Saturday […] I visited the with mrs Wister it certainly was worth going to we visited all the Principle Places of interest when i cam [came] out i had seen so much i hardly could recolect who i had seen I saw a perfect deal of handsome work but i did not see any done by any colored person there might of bin some things their [there] i did not see martin was at our house on Sunday 2 July i did not see him i was up to whites

Annotation 1

Emilie worked for a Mrs. Wister in Germantown, likely Sarah Butler Wister, Fanny Kemble’s daughter.

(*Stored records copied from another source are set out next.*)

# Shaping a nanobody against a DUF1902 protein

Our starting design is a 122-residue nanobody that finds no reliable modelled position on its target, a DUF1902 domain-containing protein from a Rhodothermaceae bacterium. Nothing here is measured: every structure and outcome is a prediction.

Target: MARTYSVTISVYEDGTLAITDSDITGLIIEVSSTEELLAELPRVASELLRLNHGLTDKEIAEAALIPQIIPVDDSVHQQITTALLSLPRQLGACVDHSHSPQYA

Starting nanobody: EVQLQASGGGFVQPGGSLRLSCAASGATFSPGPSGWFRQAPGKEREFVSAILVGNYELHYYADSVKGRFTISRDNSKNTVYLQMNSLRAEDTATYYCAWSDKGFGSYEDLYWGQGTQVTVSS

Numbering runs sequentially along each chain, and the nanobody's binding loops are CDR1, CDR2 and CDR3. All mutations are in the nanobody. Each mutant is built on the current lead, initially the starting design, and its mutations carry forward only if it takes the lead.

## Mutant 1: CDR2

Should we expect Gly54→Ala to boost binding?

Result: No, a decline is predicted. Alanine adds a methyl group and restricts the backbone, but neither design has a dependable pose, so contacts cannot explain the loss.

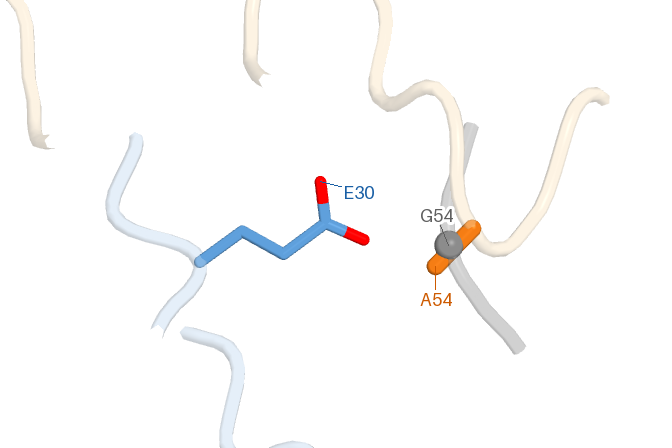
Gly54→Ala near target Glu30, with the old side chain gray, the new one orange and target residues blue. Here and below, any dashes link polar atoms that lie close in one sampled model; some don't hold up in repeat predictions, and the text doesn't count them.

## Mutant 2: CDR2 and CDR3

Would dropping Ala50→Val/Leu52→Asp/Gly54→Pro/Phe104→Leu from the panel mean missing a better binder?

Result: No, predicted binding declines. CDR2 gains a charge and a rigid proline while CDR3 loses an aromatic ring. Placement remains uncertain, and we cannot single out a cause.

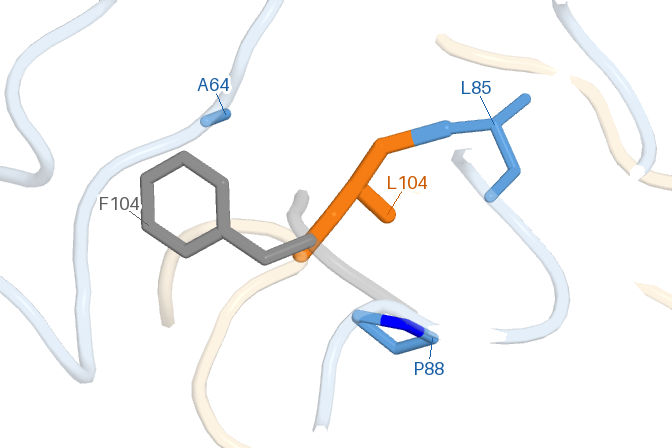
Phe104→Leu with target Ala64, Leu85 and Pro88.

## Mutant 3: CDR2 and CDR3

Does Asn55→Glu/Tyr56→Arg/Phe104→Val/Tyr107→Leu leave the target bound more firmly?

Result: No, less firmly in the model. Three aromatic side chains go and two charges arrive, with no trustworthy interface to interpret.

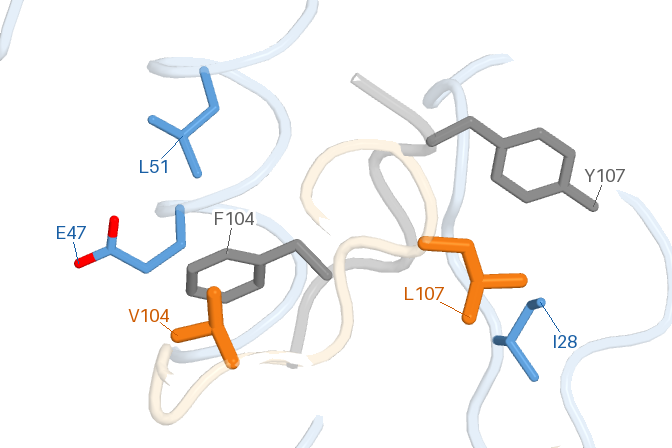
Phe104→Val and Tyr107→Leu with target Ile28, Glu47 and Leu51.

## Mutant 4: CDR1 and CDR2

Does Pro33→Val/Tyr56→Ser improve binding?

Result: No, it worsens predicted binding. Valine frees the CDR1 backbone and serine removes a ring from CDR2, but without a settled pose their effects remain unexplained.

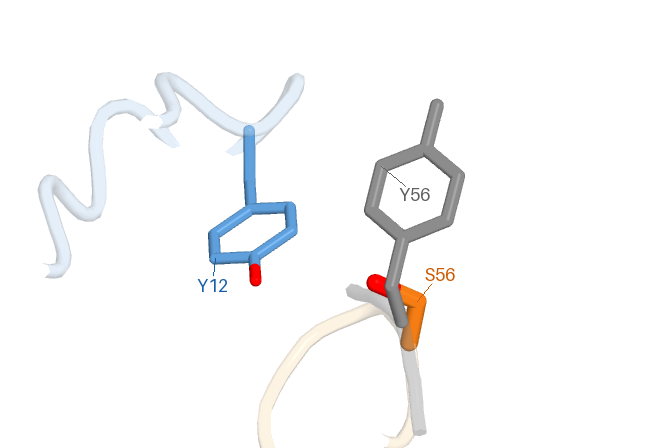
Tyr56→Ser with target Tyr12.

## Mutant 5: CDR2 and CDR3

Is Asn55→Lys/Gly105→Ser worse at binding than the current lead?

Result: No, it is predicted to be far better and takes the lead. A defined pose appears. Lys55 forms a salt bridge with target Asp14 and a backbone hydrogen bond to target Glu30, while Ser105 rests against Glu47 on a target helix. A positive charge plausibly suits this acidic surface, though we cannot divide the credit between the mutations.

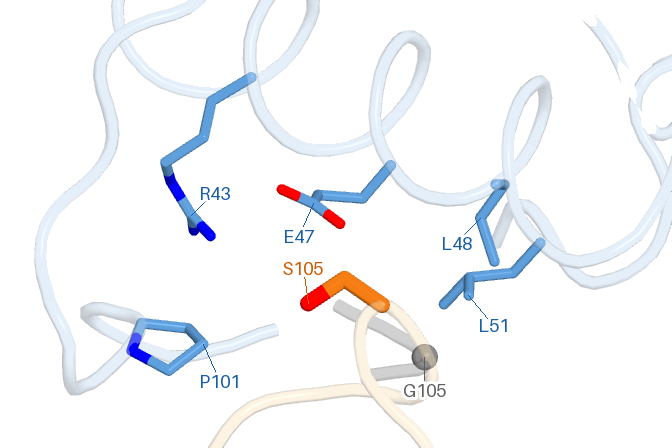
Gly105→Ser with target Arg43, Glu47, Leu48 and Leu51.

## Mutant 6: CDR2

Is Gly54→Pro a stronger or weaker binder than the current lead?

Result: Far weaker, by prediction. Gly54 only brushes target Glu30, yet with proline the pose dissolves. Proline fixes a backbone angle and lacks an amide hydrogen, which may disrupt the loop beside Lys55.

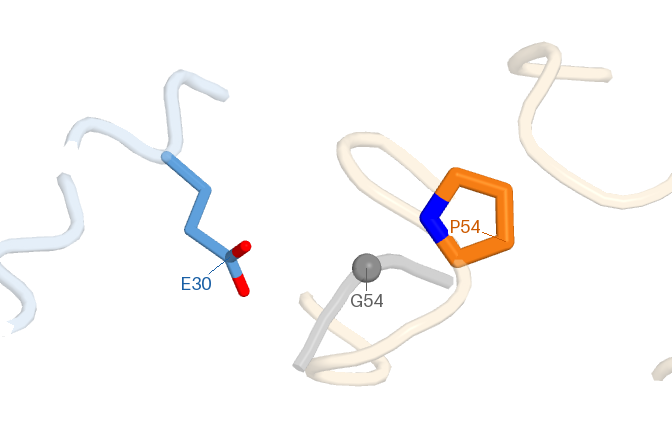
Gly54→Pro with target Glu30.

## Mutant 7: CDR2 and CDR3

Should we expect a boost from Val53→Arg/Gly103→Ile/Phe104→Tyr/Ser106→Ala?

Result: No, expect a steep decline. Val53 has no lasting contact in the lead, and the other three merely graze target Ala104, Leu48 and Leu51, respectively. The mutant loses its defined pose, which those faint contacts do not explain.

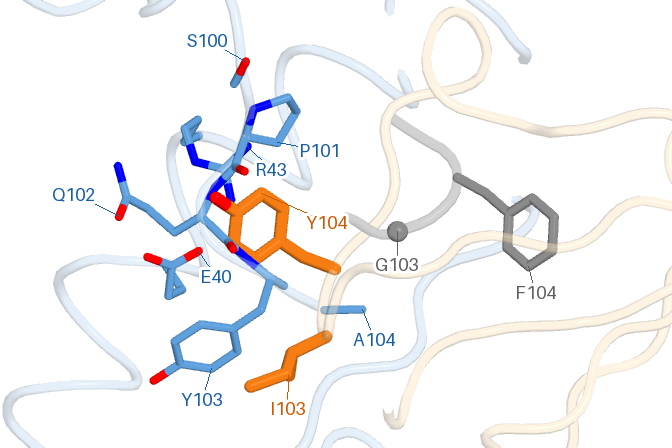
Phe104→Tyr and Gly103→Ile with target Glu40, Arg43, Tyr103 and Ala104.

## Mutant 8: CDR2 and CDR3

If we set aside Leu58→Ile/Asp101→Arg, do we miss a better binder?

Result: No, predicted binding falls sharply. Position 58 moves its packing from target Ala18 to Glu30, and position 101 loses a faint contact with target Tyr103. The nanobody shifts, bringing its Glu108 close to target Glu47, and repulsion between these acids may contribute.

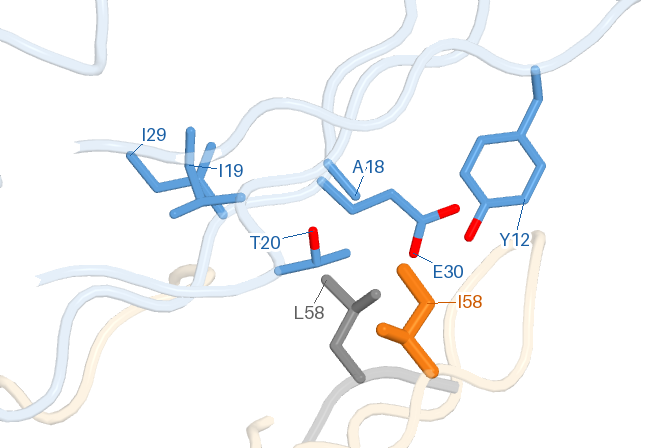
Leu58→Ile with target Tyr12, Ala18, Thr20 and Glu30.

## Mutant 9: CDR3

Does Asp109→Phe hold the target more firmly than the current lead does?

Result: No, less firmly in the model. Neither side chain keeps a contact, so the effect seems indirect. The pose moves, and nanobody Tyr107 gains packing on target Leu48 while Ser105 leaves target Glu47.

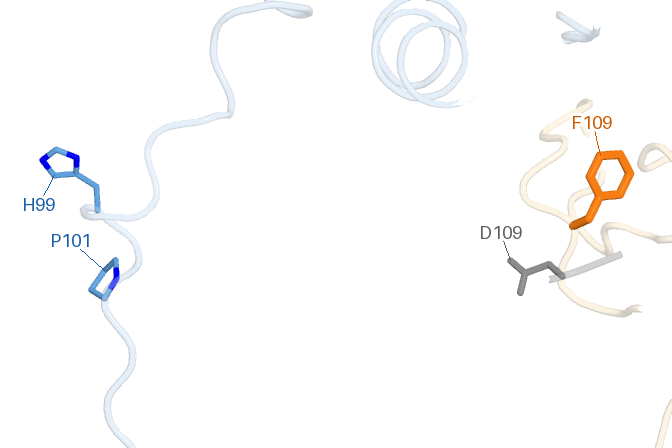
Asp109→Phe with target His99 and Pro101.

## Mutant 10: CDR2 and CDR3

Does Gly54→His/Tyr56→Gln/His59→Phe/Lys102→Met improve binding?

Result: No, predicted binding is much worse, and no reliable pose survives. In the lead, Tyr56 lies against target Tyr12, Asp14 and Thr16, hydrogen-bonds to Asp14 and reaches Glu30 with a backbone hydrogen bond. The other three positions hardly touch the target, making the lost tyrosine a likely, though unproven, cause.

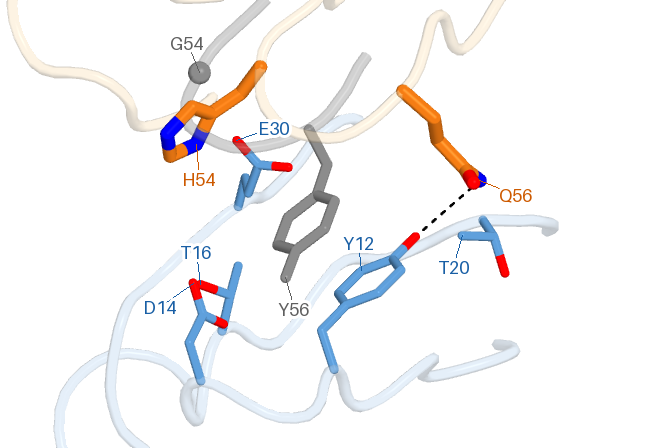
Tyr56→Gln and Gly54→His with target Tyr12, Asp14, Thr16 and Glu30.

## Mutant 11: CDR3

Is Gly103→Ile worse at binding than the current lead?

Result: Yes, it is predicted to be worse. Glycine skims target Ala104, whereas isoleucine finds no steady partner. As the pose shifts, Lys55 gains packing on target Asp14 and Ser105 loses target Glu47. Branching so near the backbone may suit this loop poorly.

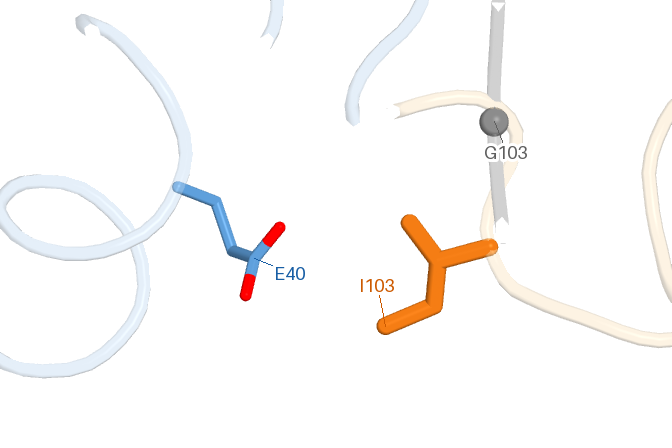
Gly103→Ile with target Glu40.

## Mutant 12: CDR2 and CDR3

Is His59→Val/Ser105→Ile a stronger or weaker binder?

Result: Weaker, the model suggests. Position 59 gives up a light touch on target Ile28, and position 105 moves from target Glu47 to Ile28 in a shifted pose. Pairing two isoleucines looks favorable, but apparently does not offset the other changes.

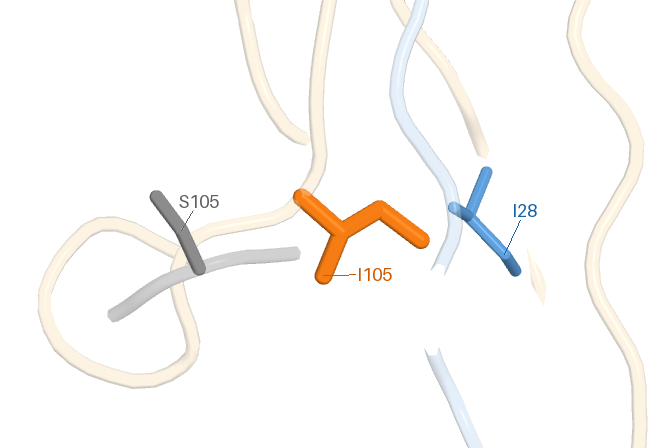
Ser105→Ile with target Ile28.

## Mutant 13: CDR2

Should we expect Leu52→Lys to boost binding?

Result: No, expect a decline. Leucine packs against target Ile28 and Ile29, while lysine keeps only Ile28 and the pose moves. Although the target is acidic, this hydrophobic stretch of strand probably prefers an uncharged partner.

Emilie seems to be arranging her summer employment with a Mrs. Wister in Germantown.  It is likely she is referring to Dr. Owen J. Wister and his wife, author Sarah Butler Wister who lived in Germantown.  Dr. Wister had a busy traveling medical practice, visiting patients throughout Germantown and northwest Philadelphia.  And Sarah Butler Wister was the daughter of the British actress, Fanny Kemble. Emilie leaves for Germantown on June 7, 1864, instead of June 1st, as she had initially intended, and continues working until September 20, 1864.  Steven J. Peitzman, “The Fielding H. Garrison Lecture: “I Am Their Physician”: Dr. Owen J. Wister of Germantown and His Too Many Patients,” Bulletin of the History of Medicine, vol. 83, number 3, Summer 2009, 245-270.